How can we make sense of these numbers? Of course, we don’t literally care about first passage time VaR. Such a computation is most useful if there is an inflexible and meaningful threshold that we don’t want to cross, trigger perhaps by a debt covenant, or a particular level of losses. No firm is literally going to be shut down because of a momentary breach of economic or regulatory capital requirements.

However, first passage time is in the spirit of what we are trying to achieve with capital measures. This is particularly the case because much of the concern with capital standards is driven by customer and rating agency expectations rather than solvency per se. One cannot know the point at which questions begin to be raised by customers and/or regulators about bank viability and liquidity. But surely that point matters for determining capital, and just as surely, it is not driven by end-of-period values.

With this in mind, we can return to our motivating question in this section: shouldn’t we have lighter capital requirements for a firm with higher profits but the same risks? If we take the first passage time concept seriously, we still see an impact at longer horizons of profitability on risk. The table below shows how first passage time VaR changes with expected return at different horizons. Naturally, there is no impact of expected returns at short horizons. But at quarterly intervals, there remains a substantial reduction in risk as expected profitability increases. This reduction is much smaller than under standard VaR measures, but it is noticeable.

It is interesting to note that at 1 quarter, the standard VaR computation used in Table 1 above yields 13.7% and 9.3% for expected returns of zero and 20%, respectively. Thus the standard VaR result with zero expected returns is essentially the same as the first passage time VaR result with a 20% return, which the table below reveals to be 12.8%. In this example, therefore, adding expected profits reduces losses by about the same amount as account for first passage time increases losses.

First Passage Time VaR

Before leaving the computation of risk issue, recall that by necessity we continue to assume that the portfolio of risks remains constant throughout the entire horizon and that the portfolio returns are instantaneously normal with constant mean and variance. As mentioned above, these approximations are likely to become greater sources of concern at horizons like a quarter or a year.

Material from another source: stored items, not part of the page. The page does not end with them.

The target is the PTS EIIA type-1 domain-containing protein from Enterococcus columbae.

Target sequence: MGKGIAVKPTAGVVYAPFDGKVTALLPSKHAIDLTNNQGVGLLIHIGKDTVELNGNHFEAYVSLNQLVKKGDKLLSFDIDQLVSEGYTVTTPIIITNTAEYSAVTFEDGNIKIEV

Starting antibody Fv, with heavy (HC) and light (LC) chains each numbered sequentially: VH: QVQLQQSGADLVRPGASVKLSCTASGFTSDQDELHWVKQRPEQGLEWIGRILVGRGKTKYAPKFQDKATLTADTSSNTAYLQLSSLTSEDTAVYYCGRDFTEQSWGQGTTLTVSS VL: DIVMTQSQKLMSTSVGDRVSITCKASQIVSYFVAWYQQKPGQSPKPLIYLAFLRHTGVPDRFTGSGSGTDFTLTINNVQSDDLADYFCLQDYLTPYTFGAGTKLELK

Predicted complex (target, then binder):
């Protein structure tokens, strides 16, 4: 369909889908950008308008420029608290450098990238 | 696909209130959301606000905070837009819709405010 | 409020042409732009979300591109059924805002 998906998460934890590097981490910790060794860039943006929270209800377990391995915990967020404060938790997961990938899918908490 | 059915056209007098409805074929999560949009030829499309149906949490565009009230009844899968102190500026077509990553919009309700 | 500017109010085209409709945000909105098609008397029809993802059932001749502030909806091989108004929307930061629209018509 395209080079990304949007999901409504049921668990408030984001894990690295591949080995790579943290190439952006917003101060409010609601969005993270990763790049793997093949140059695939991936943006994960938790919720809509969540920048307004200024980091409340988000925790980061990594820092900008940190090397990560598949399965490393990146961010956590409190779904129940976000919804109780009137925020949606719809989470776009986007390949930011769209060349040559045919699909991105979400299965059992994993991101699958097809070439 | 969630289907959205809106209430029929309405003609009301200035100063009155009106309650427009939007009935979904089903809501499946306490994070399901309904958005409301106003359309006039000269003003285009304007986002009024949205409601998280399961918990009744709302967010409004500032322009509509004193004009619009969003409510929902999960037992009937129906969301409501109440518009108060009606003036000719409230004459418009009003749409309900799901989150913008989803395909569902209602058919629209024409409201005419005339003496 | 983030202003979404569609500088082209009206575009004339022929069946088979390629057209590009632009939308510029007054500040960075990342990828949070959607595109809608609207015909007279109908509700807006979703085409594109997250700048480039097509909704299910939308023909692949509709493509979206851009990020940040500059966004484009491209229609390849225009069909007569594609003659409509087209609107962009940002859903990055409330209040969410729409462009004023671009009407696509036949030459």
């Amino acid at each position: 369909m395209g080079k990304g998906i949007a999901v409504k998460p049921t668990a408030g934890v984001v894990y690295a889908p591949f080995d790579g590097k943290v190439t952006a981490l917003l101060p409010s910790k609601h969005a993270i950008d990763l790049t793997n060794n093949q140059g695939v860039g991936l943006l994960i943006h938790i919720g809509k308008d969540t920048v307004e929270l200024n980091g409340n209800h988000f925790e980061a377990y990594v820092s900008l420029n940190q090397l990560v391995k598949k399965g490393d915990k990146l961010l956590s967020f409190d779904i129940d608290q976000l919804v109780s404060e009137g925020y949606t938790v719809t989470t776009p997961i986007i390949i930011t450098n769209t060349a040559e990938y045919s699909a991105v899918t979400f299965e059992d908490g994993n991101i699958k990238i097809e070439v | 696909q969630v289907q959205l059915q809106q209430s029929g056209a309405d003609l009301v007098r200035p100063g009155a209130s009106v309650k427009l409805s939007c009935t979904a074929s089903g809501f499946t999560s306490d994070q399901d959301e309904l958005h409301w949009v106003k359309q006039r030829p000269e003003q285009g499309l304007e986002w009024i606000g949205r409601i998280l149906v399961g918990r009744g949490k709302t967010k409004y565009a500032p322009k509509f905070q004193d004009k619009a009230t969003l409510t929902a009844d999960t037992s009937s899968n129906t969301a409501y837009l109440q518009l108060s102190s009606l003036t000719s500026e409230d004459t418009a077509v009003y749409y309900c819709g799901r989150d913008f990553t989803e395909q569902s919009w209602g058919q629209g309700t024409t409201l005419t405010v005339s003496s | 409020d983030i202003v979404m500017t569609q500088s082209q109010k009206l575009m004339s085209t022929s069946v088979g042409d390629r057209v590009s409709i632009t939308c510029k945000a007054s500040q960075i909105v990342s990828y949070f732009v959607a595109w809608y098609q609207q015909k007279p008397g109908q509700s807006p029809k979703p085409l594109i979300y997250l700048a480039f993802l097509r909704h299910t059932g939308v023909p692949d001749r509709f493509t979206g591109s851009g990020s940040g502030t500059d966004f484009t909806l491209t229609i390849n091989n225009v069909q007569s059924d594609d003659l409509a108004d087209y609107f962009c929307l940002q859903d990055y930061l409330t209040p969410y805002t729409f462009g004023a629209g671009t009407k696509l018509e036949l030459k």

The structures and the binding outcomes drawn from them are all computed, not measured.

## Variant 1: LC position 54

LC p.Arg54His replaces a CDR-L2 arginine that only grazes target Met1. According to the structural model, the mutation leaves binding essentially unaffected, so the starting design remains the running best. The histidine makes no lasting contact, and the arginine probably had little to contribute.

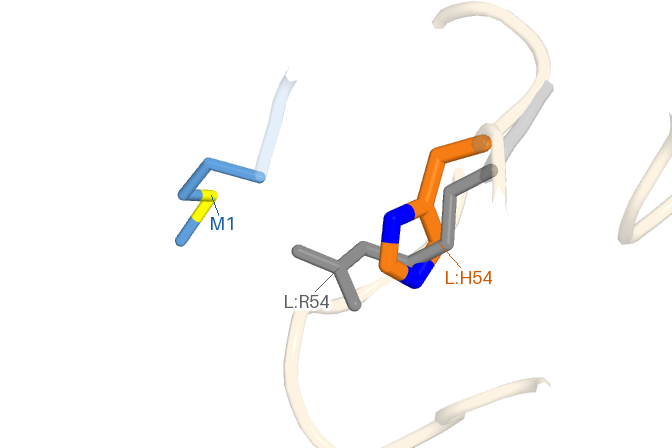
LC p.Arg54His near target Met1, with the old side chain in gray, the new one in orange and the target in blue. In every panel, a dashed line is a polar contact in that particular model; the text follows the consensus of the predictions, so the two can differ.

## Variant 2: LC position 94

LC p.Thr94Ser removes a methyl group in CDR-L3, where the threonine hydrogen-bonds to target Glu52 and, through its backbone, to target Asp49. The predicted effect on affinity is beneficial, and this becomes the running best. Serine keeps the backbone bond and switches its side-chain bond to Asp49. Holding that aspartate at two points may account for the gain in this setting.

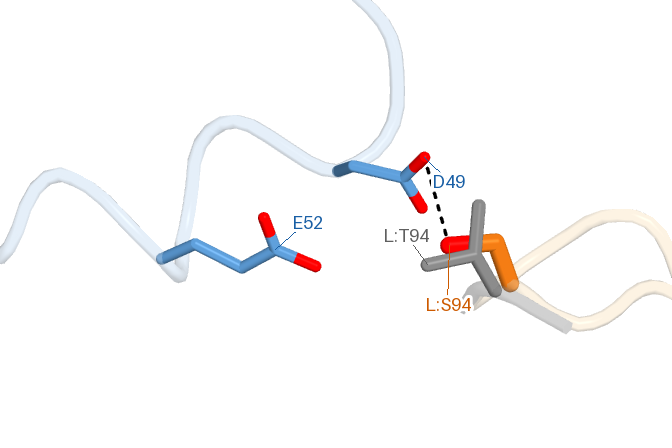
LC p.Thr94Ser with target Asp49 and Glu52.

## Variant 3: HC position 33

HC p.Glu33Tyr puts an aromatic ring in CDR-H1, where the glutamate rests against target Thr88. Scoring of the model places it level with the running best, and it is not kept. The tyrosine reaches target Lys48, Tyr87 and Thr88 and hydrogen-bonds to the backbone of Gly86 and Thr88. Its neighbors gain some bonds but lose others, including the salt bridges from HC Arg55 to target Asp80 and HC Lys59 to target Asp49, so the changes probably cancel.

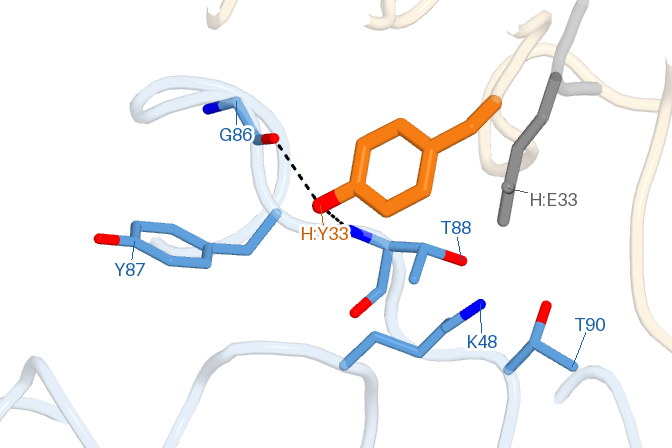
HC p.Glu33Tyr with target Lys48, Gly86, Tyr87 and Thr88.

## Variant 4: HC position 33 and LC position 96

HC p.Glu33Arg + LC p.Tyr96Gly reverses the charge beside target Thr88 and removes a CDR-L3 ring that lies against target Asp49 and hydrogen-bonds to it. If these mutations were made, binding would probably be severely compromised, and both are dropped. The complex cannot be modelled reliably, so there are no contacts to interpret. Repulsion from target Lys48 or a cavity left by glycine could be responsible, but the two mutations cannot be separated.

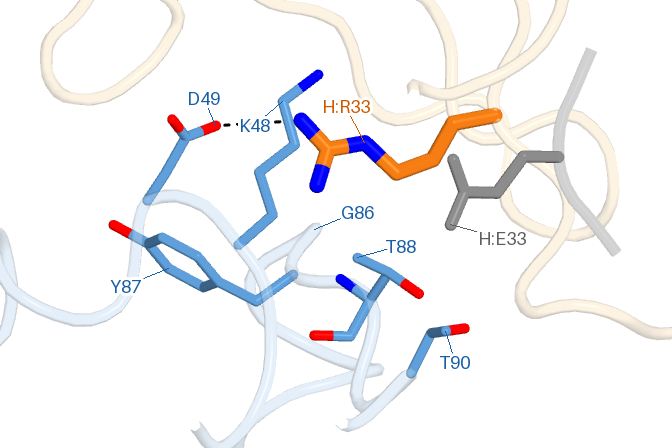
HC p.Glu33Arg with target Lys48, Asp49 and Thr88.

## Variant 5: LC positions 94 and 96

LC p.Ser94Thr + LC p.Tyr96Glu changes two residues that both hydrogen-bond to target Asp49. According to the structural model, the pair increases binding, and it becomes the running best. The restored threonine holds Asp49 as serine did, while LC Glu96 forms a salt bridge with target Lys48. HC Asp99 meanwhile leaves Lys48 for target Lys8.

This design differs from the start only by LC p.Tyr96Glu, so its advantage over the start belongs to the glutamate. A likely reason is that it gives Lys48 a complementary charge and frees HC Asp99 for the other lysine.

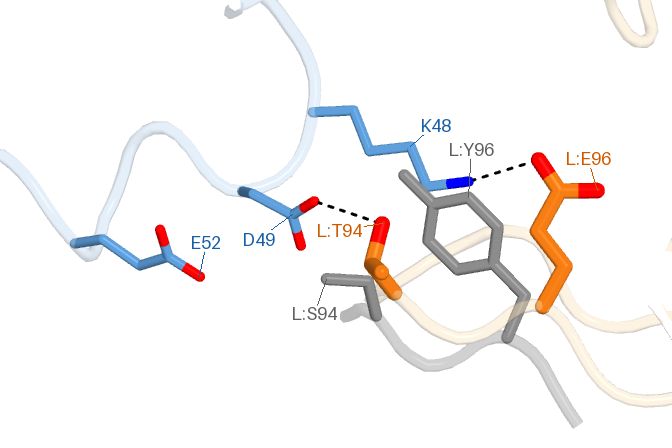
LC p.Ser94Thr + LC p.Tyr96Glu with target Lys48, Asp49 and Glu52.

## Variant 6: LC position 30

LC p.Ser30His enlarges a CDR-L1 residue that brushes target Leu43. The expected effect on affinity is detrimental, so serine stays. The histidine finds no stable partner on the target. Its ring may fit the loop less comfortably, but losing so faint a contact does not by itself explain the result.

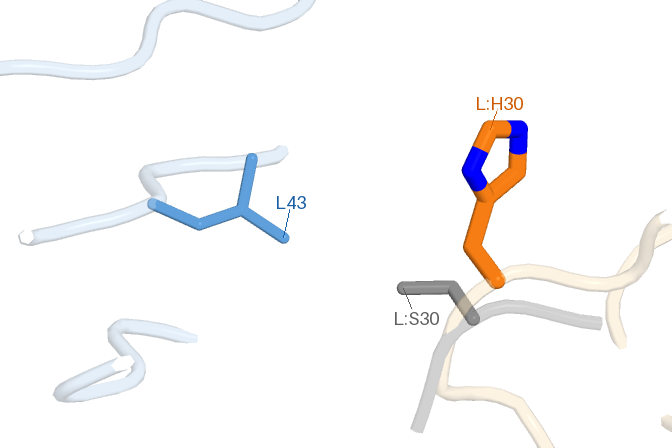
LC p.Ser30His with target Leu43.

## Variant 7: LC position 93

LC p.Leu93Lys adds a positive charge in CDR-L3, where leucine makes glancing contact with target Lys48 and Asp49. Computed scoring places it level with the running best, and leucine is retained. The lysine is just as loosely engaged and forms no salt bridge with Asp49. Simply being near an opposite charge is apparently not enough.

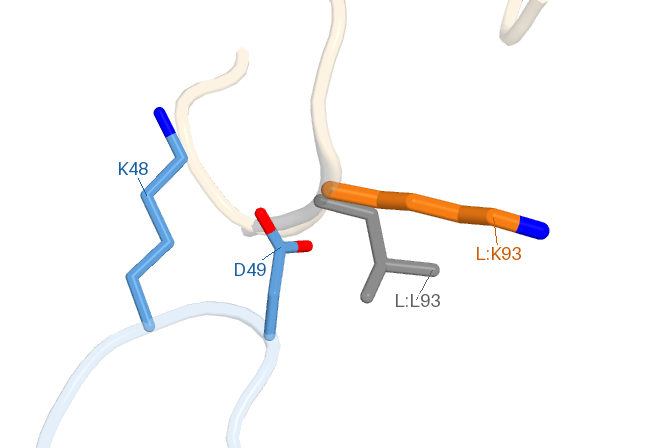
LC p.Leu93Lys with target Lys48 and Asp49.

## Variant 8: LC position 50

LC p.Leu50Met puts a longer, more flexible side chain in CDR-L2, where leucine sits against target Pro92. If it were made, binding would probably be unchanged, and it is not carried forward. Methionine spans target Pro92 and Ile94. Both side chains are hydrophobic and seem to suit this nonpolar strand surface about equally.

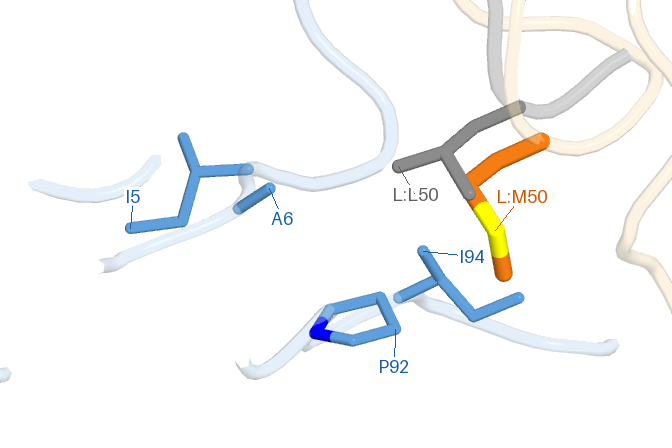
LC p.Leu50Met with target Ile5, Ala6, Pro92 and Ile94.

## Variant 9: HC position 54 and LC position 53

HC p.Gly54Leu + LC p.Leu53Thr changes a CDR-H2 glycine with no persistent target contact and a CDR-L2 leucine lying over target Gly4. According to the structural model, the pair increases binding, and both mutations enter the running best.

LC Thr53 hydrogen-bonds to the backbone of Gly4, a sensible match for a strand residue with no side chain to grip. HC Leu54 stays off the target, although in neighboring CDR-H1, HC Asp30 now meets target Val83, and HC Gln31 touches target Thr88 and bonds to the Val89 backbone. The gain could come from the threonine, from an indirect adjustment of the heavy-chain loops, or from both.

The important message from this section can be summarized as follows. Standard VaR measures basically estimate continuous risk over a short interval. Risk could be measured this way over longer intervals (e.g., 1 quarter or longer), but that would inappropriately emphasize the importance of an arbitrary an end-of-horizon date. As a result, expected returns – which matter only at longer horizons – don’t have a very important practical impact on VaR calculations. First passage times, however, are concerned with the entire horizon and therefore do not emphasize the end-of-horizon date so much. So first passage time probabilities are more appropriate for gauging risk over longer horizons when expected returns are material. Efficient capital markets may drive expected excess returns under risk neutral probabilities to zero. But efficient product markets in non-warehousing functions, such as origination, distribution, and servicing, are much less likely. Our measures of first passage times show that non-warehousing businesses can have a major impact on economic capital requirements of financial firms.

4 Because this is only an example, I assumed volatility is evenly spread across a 365-day year. As is well known, the volatility during days that the market is open is much higher than the days on which it is closed, so that this result understates the risk on a day when the market is open.